Orang-orang sinis mengatakan intuisi, jauh dari memiliki kekuatan persepsi khusus, sangat baik untuk orang-orang, menggunakan teknik seperti "membaca dingin" - mengambil isyarat fisik yang tidak disadari - untuk membuat wahyu mereka. Para dukun dan penipu yang menjajaki pembacaan trotoar dan konsultasi angka 1-900 juga tidak membantu reputasi industri. Amanda Freeman, pemilik SLT berusia 35 tahun, sebuah studio kebugaran di Manhattan, mengadakan pesta ulang tahun baru-baru ini dan mengundang orang yang intuitif untuk membacakan bacaan kepada teman-temannya, tetapi dia kecewa: "Dia bermain di kerumunan, bereaksi terhadap kita daripada 'melihat' apa pun. " Intuitif sendiri mengakui bahwa satu apel buruk dapat merusak kredibilitas latihan. Suatu hari mengunjungi seorang tabib yang sedang bekerja dengan beberapa orang di ruangan yang sama. Tabib itu secara agresif menghadapi seorang wanita, seorang penderita diabetes, menuduhnya kurang iman karena dia masih menggunakan insulin untuk kondisinya. "Aku sakit," kata Day. "Seorang dokter yang melakukan kesalahan memiliki lisensi, dan kamu dapat menuntutnya. Kamu harus berhati-hati dengan para profesional paraprofesional." Terutama dengan tarif yang berlaku. Orang membayar $ 500 selama 45 menit dengan Hari; bisnis mengeluarkan $ 2.500 per jam, atau hingga $ 10.000 sebulan, untuk menjadi punggawa dengannya.

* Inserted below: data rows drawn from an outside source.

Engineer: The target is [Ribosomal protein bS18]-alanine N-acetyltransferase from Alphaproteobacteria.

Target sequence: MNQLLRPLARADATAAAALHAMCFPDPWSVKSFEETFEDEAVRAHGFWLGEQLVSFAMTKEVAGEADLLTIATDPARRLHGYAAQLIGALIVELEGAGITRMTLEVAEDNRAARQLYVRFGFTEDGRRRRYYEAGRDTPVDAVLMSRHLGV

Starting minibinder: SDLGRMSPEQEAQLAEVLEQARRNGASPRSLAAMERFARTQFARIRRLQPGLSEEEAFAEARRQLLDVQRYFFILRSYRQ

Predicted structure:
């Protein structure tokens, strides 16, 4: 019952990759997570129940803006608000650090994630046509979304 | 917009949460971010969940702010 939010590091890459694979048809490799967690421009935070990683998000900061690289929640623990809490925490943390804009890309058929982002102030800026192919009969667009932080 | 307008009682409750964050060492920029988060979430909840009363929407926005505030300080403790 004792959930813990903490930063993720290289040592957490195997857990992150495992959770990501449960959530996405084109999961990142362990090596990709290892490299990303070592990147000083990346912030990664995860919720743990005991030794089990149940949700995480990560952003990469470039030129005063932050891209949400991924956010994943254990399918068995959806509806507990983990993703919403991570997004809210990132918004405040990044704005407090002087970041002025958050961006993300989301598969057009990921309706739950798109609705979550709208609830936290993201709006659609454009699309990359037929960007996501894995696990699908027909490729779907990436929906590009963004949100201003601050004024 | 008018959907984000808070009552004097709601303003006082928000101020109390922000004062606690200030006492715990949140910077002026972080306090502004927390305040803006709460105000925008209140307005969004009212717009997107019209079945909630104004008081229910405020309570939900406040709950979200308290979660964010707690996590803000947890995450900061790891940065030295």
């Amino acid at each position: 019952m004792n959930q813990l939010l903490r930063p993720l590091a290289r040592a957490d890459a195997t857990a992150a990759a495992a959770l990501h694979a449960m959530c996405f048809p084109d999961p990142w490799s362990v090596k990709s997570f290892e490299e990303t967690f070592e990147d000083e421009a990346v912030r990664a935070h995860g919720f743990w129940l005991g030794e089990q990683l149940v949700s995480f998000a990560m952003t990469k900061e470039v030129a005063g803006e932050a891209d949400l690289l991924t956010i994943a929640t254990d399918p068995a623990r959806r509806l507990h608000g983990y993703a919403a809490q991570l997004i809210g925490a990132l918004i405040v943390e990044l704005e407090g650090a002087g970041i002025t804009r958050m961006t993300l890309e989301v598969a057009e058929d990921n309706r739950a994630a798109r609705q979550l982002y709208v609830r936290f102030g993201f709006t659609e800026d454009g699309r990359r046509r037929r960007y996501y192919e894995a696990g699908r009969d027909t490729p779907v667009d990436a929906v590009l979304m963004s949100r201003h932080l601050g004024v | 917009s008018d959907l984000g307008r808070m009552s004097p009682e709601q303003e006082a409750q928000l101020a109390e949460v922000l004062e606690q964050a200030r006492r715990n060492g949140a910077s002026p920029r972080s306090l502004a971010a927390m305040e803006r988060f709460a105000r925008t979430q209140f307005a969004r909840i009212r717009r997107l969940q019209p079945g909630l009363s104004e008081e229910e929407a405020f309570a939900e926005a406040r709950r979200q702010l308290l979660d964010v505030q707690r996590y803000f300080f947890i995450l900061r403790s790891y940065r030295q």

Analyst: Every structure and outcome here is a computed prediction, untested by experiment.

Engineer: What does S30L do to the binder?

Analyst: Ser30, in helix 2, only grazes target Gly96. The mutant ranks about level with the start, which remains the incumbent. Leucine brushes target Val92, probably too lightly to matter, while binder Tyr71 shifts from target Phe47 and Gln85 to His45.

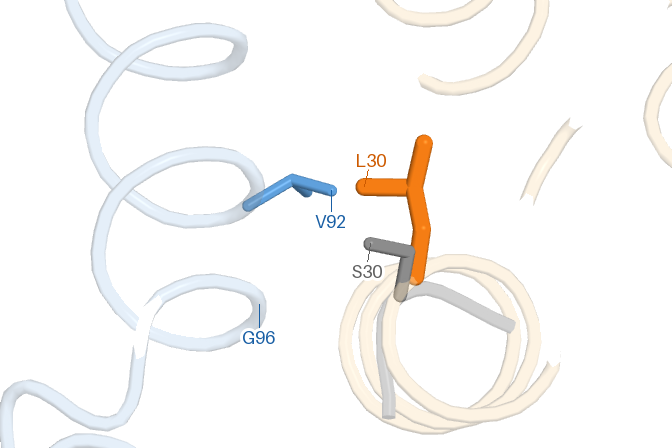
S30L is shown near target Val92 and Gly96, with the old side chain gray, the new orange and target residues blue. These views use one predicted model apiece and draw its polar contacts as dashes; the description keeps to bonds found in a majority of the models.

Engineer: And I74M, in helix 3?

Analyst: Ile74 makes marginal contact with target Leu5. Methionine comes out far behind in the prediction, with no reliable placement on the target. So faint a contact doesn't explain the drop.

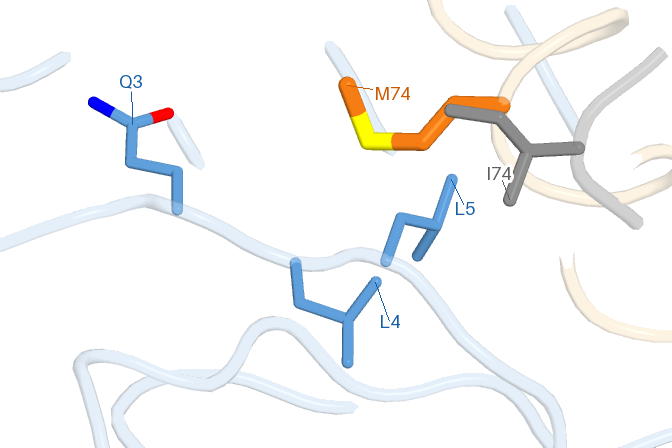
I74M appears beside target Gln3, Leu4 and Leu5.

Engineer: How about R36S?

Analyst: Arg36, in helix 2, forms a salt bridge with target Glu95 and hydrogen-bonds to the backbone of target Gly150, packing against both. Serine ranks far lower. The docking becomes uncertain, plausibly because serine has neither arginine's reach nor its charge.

Tetapi di zaman ketika iPhone, pesan teks, dan Facebook menggantikan dialog tatap muka, mungkin percakapan waktu nyata, lengkap dengan isyarat fisik, bukanlah hal yang buruk. "Ada selera universal, abadi untuk koneksi spiritual," kata Jeremy Sherman, Ph.D., seorang epistemologis evolusi di University of San Francisco. Dia menyamakan intuisi dengan para peramal masa lalu dan dukun dari budaya lain, dan menunjukkan bahwa bagi wanita karier, "ada banyak hal yang dapat Anda lakukan untuk mengurangi ketidakpastian." Intuitif mungkin sangat berguna bagi mereka yang tidak memiliki umpan balik yang jujur ​​dari teman atau keluarga tentang perilaku bermasalah.

Prediksi yang menjadi kenyataan, tentu saja, sangat menggoda. "Tony tidak tahu aku ingin menjadi penulis," kata Rainville. "Tapi dia 'melihat' buku itu, dia bilang aku bisa melakukannya sendiri, dan dia meramalkan bisnis konsultasi saya. Dia membantu saya menjadi orang yang saya inginkan." Mungkin dia membutuhkan seseorang untuk percaya padanya. Mungkin itu kekuatan saran. Atau mungkin memang seharusnya begitu. Apa pun masalahnya, bagi Rainville, itu adalah intuisi yang layak dibayar.